----- Material supplied -----
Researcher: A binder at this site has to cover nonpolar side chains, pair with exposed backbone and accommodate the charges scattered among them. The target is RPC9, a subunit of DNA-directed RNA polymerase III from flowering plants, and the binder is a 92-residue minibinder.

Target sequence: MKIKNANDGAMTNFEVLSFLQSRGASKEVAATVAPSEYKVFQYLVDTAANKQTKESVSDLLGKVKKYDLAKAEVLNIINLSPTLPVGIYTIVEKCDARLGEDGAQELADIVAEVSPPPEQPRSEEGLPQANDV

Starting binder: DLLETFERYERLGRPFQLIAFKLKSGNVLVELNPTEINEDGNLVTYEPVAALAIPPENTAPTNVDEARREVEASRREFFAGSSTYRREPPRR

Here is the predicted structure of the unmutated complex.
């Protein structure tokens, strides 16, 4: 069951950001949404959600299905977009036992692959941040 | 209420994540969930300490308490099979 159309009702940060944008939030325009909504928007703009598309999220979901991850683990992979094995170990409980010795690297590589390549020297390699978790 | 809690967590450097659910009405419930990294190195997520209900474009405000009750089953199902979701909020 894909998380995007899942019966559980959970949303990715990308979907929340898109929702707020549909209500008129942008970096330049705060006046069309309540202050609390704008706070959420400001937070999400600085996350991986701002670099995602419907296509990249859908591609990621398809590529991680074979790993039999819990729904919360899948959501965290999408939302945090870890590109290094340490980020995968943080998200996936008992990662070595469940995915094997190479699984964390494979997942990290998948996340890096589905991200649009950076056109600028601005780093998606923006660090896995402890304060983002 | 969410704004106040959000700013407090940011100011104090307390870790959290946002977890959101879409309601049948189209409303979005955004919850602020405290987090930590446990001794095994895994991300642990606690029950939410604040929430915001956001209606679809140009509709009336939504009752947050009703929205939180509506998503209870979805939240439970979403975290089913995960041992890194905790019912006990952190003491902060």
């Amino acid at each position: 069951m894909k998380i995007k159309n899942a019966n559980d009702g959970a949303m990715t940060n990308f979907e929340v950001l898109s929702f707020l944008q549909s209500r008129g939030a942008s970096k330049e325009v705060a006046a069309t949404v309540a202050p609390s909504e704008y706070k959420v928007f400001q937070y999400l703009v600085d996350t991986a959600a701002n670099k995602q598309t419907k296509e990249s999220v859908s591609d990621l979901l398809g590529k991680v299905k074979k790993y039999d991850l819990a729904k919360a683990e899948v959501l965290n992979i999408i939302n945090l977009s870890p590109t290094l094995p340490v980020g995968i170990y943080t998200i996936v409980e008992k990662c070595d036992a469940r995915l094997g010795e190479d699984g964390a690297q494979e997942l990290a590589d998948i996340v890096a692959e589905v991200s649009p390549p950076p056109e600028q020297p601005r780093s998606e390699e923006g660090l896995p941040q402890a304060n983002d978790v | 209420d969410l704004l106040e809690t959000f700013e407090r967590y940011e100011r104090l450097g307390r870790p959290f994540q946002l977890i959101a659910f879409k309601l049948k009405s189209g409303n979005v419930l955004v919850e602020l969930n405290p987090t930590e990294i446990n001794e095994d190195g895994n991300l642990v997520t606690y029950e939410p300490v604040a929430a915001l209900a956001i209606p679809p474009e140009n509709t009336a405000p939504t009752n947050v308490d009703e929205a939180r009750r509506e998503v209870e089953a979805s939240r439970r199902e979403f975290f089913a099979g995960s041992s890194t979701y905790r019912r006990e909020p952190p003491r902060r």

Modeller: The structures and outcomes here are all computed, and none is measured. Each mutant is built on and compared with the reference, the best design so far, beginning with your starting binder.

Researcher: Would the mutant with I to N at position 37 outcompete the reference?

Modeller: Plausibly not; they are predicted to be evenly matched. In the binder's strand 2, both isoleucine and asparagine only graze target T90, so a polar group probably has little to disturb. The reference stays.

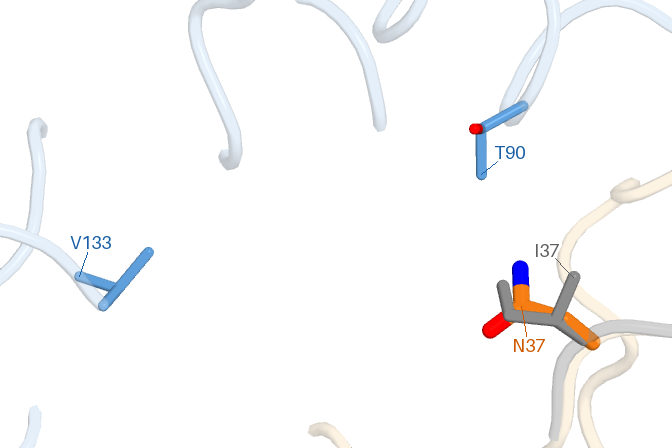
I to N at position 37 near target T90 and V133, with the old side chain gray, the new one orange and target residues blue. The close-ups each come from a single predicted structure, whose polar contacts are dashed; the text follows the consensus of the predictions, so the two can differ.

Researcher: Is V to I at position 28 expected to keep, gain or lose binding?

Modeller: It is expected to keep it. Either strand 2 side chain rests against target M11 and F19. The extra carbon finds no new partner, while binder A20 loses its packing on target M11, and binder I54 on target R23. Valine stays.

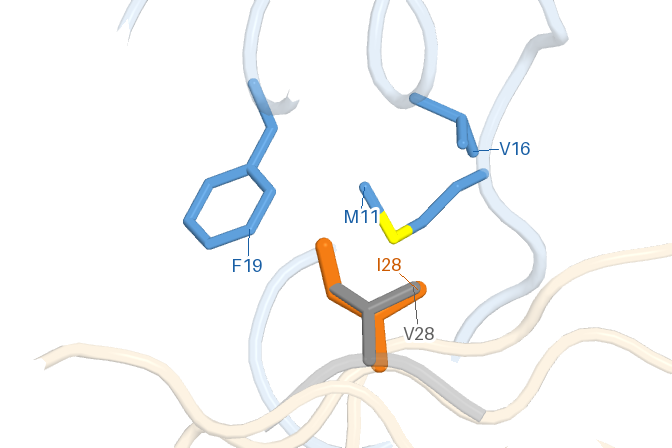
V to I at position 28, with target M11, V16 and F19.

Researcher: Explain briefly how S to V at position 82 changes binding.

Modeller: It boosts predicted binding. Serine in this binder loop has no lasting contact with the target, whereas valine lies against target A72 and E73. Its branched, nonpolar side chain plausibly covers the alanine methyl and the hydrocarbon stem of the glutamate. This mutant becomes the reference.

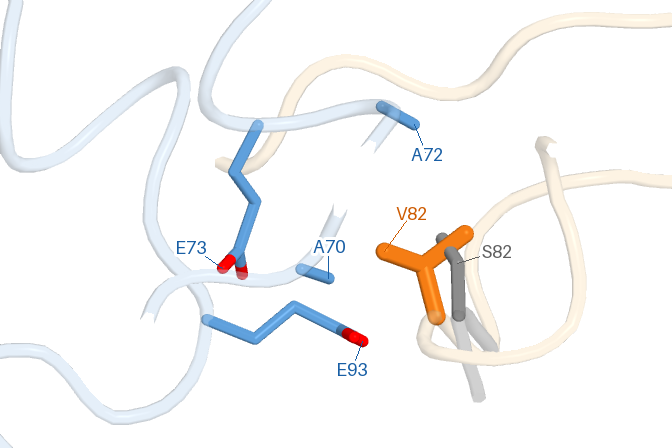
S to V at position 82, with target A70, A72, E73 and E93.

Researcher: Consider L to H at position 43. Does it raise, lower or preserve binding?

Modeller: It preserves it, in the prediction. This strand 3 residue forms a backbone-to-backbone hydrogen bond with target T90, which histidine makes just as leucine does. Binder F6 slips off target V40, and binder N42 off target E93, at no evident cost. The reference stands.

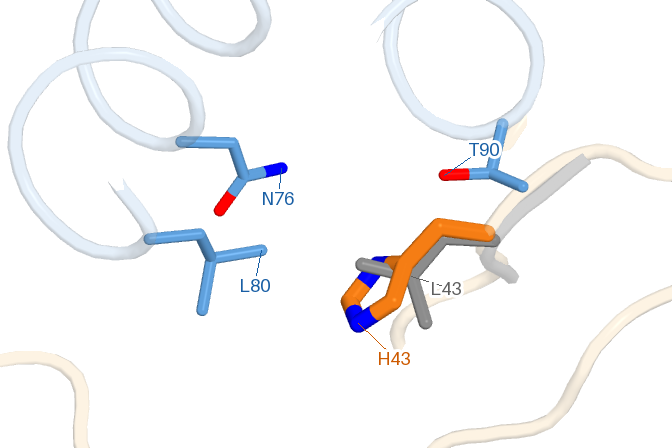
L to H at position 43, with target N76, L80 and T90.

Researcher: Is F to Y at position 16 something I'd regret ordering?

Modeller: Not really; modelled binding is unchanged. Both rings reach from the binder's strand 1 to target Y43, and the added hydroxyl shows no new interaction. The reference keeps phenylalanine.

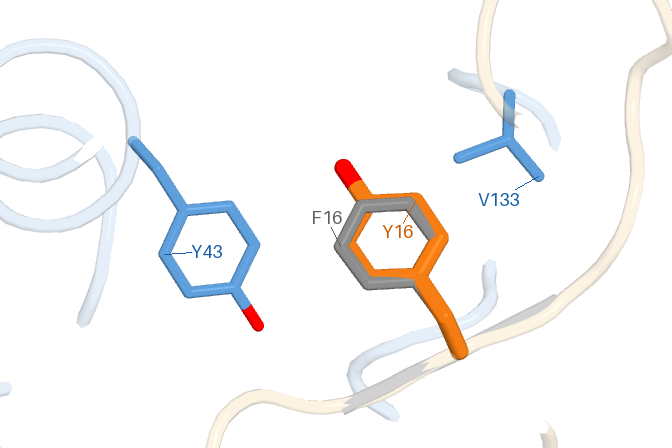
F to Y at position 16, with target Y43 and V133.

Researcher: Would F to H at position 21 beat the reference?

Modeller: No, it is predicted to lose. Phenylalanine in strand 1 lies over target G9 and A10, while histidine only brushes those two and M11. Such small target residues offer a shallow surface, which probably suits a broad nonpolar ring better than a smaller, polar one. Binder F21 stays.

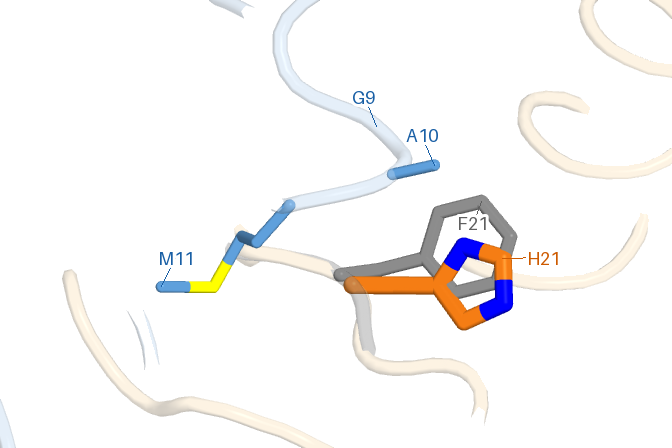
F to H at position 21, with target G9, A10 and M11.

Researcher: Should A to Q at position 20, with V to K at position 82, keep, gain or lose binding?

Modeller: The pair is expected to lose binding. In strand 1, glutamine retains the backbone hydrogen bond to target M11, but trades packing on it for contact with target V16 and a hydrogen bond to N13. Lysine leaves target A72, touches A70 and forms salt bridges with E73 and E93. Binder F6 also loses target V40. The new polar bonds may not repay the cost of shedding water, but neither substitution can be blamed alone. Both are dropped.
-----
▸ **Work task**
The result is a copy of every line above where the word "Would" shows up.

▸ **Task response**
Researcher: Would the mutant with I to N at position 37 outcompete the reference?
Researcher: Would F to H at position 21 beat the reference?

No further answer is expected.